6. The method of claim 1, wherein virtualization folders and computational model applications modules could be utilized as part of a workflow which could flow in series, parallel or mix across single or multiple virtualization folder systems as well as single or multiple computational model application systems.

7. The method of claim 1, wherein virtualization folders and computational model applications could be connected with each other via one-to-many, many-to-one, and many-to-many relationship.

8. The method of claim 1, wherein an interface is provided for accepting information around areas critical to functioning of analytics virtualization system which includes but not limited to: virtualization folder, computational model application, user information, and device interactions.

9. The method of claim 1, wherein the analytics virtualization system could be a single instance of dashboard system, virtualization enabler system, virtualization folder system and computation model application system or they are mix of multiple instances of computation model application system working in unison to deliver an analytics virtualization system.

10. The method of claim 1, wherein the functioning modules of analytics virtualization system could be placed all in one location or each module could be distributed across several locations and connected through some predetermined networked channels.

11. The method of claim 1, wherein the dashboard could be used for but not limited to: data mining capabilities, configuring system requirements, booking computational model applications, assigning virtual folder requirements, feeding in parameters of significance that are required for smooth system functioning and configuring personalized experience parameters.

12. The method of claim 2, wherein participating devices could either be interacting with virtualization enabler system via a proprietary software, third party application or web interface.

13. The method of claim 3, wherein the autonomous computational model application system could utilize family of software interpreter, which includes but not limited to: proprietary software, open source software, and hybrid system using mix of both.

14. The method of claim 3, wherein the computational model procedures used to analyze data includes but not limited to automated, manual or mix of automated and manual ways to analyze the data to insights.

15. The method of claim 4, wherein database unit mentioned could be part of a data warehousing system across multiple location or a standalone database.

16. The method of claim 4, wherein, filter triggers and schedules work collaboratively to create triggers to activate analytics computational model application systems for data analysis on relevant virtualization folders.

17. The method of claim 4, wherein adapter system utility in the system includes relevant information to gain access to adapters required by analytics virtualization system to make connection with other third-party or remote systems for exchanging information.

18. The method of claim 4, wherein master engine is responsible for operationalizing analytics virtualization software.
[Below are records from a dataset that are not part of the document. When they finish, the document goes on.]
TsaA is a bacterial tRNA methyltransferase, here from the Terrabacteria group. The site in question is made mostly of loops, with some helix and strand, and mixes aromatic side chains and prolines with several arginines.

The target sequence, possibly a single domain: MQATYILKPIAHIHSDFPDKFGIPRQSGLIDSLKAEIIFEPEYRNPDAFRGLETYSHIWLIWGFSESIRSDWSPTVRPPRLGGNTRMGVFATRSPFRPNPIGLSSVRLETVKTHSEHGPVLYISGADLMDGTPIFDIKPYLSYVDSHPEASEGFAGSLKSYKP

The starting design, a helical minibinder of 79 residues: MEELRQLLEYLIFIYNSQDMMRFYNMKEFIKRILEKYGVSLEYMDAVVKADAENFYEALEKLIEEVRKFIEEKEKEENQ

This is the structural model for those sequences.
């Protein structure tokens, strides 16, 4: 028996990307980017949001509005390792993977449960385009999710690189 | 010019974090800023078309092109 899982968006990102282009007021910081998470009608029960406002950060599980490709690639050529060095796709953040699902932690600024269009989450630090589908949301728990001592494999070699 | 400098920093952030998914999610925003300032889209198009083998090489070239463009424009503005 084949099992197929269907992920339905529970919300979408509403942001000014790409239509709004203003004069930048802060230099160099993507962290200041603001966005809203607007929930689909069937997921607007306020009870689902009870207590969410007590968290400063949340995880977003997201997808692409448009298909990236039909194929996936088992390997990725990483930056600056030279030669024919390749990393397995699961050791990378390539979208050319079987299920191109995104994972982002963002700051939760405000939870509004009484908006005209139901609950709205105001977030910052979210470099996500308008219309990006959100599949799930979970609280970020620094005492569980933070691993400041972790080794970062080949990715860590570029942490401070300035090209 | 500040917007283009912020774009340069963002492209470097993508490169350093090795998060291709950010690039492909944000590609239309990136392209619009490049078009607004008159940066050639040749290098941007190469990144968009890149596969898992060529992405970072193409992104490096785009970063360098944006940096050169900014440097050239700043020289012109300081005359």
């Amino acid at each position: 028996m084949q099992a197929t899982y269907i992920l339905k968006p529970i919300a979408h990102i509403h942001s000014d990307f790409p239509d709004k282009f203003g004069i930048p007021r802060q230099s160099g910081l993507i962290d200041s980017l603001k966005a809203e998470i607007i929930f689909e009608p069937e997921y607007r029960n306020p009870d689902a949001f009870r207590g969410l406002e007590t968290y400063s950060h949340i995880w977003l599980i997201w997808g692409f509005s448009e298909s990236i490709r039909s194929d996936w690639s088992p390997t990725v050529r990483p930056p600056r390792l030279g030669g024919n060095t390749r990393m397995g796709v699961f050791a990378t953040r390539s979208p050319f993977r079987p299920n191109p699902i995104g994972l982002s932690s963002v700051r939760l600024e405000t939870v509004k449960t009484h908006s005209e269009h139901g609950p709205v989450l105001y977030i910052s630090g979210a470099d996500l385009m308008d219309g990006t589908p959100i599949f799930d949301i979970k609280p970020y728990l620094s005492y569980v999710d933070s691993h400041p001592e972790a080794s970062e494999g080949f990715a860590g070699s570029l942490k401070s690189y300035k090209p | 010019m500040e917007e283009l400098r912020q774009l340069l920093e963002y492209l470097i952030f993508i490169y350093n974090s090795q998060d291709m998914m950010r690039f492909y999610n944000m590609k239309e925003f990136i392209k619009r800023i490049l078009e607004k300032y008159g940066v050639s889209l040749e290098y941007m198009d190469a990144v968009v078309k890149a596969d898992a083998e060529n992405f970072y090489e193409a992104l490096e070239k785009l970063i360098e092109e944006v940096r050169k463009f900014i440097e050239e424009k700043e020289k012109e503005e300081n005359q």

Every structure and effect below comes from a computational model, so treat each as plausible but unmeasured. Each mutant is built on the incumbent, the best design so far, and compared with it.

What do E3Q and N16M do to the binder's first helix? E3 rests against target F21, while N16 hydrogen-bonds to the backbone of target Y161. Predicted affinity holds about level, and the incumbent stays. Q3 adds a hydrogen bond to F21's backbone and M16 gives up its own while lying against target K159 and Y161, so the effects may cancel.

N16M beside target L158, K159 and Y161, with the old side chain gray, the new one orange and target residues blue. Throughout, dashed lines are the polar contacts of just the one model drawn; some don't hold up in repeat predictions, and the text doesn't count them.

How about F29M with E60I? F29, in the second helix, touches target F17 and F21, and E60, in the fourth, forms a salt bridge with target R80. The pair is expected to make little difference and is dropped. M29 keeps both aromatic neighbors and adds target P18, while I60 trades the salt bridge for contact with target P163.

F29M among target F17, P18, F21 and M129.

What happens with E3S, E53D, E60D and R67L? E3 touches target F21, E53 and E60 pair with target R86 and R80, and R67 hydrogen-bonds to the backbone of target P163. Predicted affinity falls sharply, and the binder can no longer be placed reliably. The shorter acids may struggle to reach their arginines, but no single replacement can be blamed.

The roles of master engine includes but not limited to: pulling data from virtualization folder, establish trigger conditions for initiating computational model application execution for data processing, initiate and execute computational model application run on the data, report any findings, update run statistics, perform user access audits.

19. The method of claim 4, wherein the information types used in database unit includes but not limited to: virtualize folder system, computational model application system, and relationship information between data sources and associated computational model application system, master data information.